The scanners have the sign-off from the privacy commissioner, and they won't store any of the images, destroying them immediately in order to protect privacy.
The government has also addressed potential health concerns raised by the scanners, comparing the amount of radiation absorbed from the scanners to that of "passive exposure to a mobile phone used several metres away". However, this may come as cold comfort, if recent research from the World Health Organisation (WHO) on the cancer-causing effects of radiation is to be believed.
While passengers will be randomly selected for the new scanners at launch in July, the government said that as time goes on, the Customs and Border Protection Service may incorporate the equipment into the standard-screening regime for passengers, with those objecting to the scanners for any reason other than a verifiable medical condition to be unable to board their flight.

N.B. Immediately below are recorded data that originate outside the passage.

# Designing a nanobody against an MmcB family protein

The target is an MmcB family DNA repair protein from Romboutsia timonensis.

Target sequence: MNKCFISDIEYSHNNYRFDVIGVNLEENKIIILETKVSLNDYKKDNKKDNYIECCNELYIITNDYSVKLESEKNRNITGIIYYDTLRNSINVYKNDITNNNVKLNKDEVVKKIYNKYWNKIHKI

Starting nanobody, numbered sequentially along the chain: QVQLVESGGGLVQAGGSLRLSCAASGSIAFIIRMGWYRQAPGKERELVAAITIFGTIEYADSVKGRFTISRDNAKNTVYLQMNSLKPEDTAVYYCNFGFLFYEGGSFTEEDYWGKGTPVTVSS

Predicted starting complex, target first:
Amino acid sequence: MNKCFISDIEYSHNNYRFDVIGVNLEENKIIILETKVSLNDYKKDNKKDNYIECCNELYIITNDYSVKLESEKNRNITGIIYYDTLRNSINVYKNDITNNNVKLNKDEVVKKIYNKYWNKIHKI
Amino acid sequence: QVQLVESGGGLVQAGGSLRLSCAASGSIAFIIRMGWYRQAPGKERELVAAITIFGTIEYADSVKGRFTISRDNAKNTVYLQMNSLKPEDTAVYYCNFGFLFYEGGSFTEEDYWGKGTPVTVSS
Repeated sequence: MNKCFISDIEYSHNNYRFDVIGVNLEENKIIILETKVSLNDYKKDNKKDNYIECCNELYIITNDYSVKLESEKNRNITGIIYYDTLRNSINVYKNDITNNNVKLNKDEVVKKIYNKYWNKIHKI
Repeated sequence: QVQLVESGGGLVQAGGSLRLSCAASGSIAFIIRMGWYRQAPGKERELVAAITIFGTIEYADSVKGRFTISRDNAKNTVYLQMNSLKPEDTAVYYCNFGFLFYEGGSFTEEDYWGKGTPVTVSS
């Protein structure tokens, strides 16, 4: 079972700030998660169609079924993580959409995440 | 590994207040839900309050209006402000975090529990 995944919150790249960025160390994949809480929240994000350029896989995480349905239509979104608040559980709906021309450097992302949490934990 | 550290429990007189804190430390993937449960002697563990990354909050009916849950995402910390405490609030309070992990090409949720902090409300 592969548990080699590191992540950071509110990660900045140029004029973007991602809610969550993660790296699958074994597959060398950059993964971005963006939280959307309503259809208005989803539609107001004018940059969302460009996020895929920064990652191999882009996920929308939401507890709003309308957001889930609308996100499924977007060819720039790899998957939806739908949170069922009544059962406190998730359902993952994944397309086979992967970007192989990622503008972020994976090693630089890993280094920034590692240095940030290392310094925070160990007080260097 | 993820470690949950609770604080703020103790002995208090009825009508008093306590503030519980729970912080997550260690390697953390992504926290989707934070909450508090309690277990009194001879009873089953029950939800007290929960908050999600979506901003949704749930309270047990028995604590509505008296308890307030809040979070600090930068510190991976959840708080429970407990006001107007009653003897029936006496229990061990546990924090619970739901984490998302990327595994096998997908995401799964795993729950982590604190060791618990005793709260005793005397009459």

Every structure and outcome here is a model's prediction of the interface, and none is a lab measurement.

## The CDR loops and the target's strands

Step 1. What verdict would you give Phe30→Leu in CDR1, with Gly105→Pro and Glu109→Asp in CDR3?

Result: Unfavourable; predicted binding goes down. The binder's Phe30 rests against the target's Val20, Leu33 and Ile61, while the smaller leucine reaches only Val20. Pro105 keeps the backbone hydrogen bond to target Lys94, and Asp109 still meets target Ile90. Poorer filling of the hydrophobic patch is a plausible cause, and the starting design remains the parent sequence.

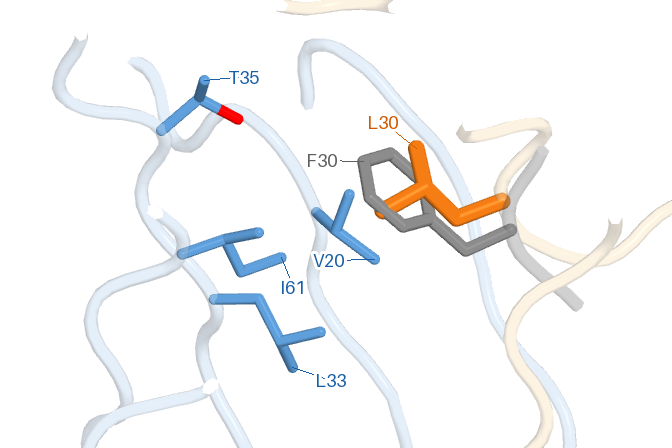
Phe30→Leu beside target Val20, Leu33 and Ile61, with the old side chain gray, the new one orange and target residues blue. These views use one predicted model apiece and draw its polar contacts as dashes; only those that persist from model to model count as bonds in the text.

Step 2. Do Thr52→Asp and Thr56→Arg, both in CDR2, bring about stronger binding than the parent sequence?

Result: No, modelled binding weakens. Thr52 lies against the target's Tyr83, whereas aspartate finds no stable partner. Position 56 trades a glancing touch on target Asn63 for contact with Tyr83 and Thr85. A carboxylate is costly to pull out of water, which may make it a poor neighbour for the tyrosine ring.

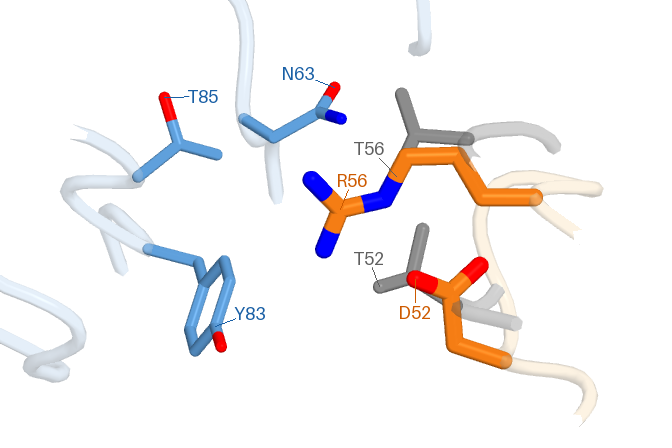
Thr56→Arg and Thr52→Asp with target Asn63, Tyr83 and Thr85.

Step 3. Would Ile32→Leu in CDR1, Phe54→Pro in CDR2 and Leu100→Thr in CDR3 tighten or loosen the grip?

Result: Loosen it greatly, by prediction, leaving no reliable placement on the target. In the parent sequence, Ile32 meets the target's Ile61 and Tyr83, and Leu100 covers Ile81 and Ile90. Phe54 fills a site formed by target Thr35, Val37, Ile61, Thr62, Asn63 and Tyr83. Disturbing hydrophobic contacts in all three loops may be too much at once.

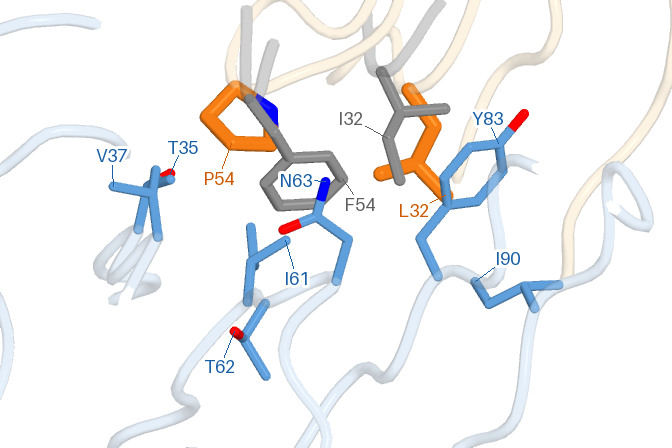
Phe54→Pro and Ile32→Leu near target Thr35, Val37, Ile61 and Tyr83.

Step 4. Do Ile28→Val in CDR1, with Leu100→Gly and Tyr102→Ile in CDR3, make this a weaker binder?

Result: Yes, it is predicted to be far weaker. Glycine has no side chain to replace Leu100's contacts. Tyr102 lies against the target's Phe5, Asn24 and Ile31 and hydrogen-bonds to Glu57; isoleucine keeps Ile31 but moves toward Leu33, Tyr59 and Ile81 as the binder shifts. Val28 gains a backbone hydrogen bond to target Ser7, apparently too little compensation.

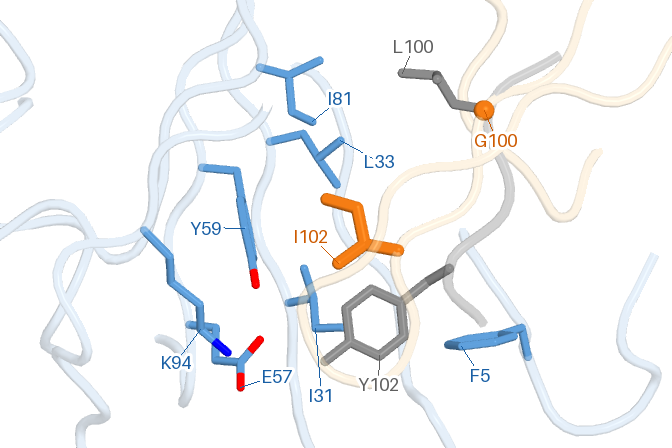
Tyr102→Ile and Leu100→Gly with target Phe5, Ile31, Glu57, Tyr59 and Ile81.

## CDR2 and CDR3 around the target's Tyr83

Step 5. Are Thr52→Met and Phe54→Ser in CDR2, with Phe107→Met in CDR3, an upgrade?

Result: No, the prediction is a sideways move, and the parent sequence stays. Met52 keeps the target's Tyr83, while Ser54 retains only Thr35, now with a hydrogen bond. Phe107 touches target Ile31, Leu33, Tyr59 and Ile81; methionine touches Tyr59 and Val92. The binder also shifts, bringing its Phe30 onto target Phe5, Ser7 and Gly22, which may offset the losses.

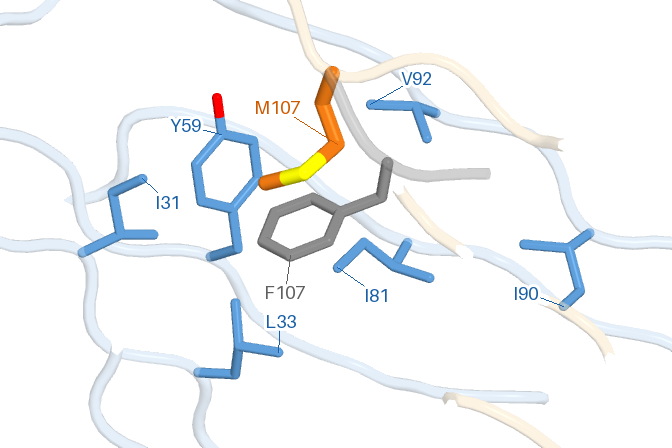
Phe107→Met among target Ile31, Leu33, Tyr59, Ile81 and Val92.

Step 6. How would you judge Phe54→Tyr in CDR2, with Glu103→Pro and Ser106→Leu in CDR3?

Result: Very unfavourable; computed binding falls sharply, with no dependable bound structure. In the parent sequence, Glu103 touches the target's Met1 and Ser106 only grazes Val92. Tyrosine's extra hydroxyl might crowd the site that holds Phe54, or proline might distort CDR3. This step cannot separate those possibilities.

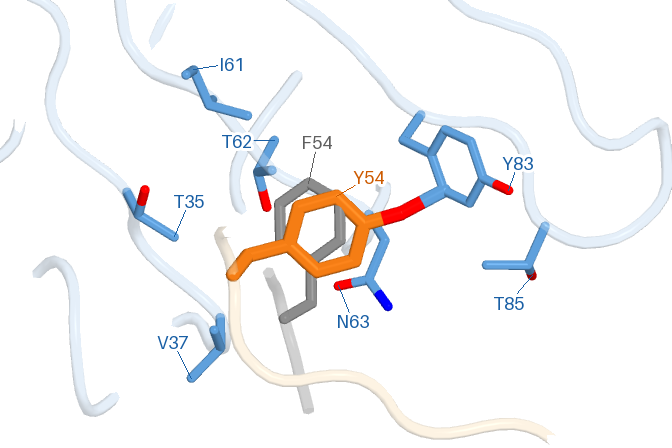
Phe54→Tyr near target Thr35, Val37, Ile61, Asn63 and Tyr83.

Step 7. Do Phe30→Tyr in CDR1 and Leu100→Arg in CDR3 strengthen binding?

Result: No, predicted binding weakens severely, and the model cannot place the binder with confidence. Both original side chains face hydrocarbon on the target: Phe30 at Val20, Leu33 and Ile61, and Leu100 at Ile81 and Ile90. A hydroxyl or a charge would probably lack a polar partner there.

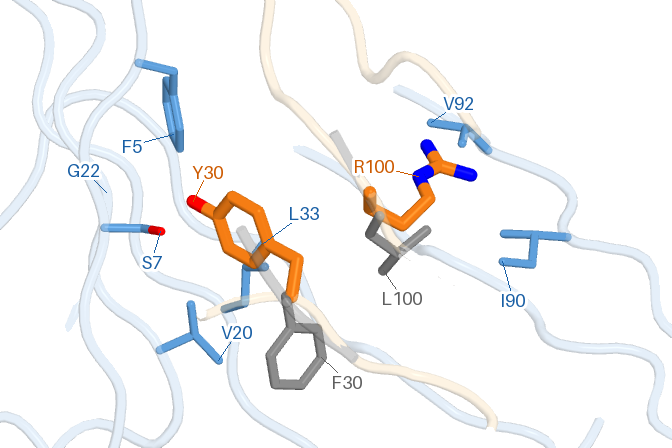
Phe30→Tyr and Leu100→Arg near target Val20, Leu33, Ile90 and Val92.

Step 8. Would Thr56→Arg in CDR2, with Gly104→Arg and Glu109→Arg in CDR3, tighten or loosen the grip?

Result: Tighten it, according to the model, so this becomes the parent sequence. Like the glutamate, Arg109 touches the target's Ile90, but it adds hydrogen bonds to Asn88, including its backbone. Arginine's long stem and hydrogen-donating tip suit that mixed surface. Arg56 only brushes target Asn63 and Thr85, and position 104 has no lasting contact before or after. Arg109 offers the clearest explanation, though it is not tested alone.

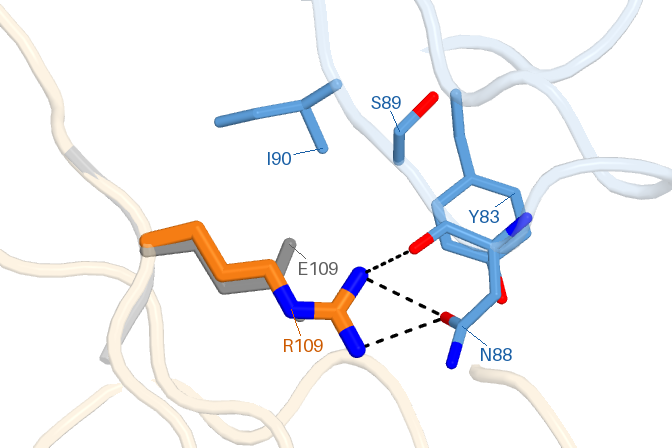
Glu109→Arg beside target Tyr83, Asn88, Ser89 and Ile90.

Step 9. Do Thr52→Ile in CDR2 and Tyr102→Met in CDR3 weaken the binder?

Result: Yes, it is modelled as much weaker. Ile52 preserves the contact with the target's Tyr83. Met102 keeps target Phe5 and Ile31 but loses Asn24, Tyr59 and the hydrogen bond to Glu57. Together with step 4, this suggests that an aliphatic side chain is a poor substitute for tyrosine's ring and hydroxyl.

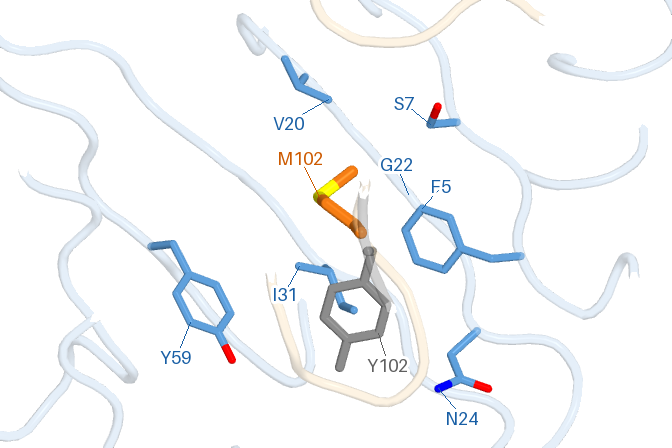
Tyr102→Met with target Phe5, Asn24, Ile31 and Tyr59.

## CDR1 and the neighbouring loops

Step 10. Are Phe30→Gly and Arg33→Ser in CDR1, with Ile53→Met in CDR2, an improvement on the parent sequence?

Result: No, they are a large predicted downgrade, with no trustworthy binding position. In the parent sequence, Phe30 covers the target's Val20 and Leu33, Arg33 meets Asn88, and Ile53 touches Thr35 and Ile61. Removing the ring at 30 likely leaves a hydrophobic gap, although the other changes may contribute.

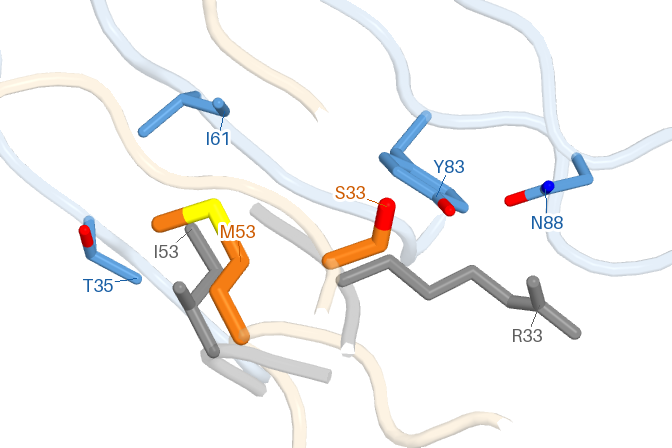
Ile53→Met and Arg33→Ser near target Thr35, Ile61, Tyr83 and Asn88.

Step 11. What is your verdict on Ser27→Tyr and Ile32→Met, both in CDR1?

Despite this proposed no-scan, no-fly policy, the government has no plans to deploy the scanners at the country's domestic airports.
The office of the minister for Infrastructure and Transportation told ZDNet Australia that the scanners will be looking for items that can slip through conventional metal detectors, like ceramic knives and other makeshift, non-conventional weaponry.
The scanners were trialled by the Department of Infrastructure and Transport prior to launch, in tandem with a trial of x-ray-scanning technology by the Customs and Border Protection Service. Unlike the millimetre-wave scanners, the customs trial was an opt-in screening, triggered only if customs agents had a high suspicion of passengers carrying drugs internally.